A method for welding a stud (1) with a structure (2), in which said stud (1) with an edge tapering downwards in its cross section is brought into contact with the structure (2), then loaded with an electric current, said stud being then withdrawn to form an arc and finally plunged into molten metal (15).

Description

ARC WELDING METHOD AND STUD WITH TAPERED ANNULAR WELDING EDGE FOR USE WITH SAID METHOD

Technical Field The invention relates to a method for welding a stud to a structure and a stud for the carrying out the method.

Studs have a wide range of uses, in particular in the automotive industry. The studs are materially bonded with the metal body of a vehicle. The material fusion of a stud with the sheet metal of the vehicle body is carried out in particular by arc welding. The stud as such has several functions; for instance it may serve as a support for plastic clips as a fastening for feed lines, especially fuel or brake lines.

Background Art

Known studs have a head and a shank connected to the head. The head of a stud is welded to the sheet metal of a vehicle body. The welding operation takes place according to the known method of drawn-arc welding. In this method, the stud is brought into contact with the sheet metal, the welding current is then switched on and the stud is drawn off the sheet metal so that an arc is formed between the stud and the sheet metal. While the arc is burning, part of the stud head and part of the sheet metal melt. When a sufficient amount of molten metal has been generated, the stud is driven into the melting. The welding operation as such can be influenced by several parameters. The influence of the individual parameters has various effects on susceptibility to error when welding studs with the drawn-arc method. Reference is made in this context to the "Untersuchung zur Verringerung der Fehleranfalligkeit beim Bolzenschweiβen mit Hubtechnik" by W. Rehm et al. published in "Schweiβen und Schneiden", No. 34 (1982), Issue 9.

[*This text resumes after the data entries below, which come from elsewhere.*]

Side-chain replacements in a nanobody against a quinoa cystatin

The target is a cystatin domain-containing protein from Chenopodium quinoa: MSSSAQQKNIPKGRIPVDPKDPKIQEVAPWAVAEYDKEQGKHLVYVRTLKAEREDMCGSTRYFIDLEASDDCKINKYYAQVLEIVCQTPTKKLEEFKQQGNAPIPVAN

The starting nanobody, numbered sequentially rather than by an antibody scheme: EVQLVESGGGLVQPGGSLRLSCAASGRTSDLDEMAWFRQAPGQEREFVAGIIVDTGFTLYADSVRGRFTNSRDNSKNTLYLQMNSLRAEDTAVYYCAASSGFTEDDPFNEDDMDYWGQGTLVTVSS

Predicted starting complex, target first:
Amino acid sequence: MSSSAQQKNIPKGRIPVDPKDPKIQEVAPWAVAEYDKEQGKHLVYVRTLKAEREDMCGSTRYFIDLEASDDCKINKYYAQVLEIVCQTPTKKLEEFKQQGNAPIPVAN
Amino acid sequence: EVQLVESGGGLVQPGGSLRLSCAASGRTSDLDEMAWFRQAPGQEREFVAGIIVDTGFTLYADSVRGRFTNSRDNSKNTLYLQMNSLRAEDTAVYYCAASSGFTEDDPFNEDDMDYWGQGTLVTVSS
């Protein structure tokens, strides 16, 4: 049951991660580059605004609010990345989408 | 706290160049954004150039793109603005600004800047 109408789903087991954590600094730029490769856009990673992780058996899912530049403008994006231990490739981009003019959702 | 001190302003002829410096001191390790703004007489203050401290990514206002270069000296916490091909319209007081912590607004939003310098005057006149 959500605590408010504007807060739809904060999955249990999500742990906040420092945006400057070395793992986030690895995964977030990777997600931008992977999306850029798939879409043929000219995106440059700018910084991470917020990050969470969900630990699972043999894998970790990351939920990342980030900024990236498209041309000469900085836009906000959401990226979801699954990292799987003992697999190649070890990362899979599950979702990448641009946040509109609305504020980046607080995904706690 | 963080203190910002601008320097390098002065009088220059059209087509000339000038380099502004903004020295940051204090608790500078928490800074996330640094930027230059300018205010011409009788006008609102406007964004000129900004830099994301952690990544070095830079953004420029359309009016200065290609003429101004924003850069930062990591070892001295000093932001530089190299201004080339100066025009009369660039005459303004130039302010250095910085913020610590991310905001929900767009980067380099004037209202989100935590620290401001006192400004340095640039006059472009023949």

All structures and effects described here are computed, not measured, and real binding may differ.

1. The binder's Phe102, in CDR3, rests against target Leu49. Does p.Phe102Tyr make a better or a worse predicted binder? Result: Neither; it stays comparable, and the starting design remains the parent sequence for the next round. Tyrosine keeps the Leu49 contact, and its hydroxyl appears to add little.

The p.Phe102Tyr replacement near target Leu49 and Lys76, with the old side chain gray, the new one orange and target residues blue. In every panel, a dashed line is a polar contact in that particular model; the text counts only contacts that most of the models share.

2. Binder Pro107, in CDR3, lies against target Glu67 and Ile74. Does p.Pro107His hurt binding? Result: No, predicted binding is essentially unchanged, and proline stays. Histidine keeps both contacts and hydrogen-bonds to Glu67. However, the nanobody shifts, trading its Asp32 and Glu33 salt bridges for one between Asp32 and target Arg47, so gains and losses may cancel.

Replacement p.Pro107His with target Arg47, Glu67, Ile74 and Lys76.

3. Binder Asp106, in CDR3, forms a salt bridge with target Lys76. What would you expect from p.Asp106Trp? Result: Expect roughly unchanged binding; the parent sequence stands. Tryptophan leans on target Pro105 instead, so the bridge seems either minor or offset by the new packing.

For the purpose of arc initiation, the head geometry of the stud must be designed accordingly. In this context, studs having a head with a conical tip are known in the art. Studs with a substantially flat head/front end are further known, with an ignition tip formed in the center of the front end. Studs with a flat front end are further known in the art.

In the known method for the material fusion of a stud, the tip of the stud, which is centrally located, if possible, is brought into contact with the sheet metal and an arc is ignited. While the arc is burning, there is a risk of short circuits. While an arc is burning, the stud begins to melt from the front end. Molten metal collects substantially in the central area of the front end of the stud. As a result, a drop of liquid molten metal forms at the stud and may come into contact with the sheet metal. If contact of the drop of molten metal from the stud is made with the sheet metal, a short circuit occurs. A short circuit leads to an energy loss during the welding operation; i.e. there is no continuity of the energy input during the welding operation. These discontinuities lead to inhomogeneity in the molten metal, which manifests itself in inferior welding quality.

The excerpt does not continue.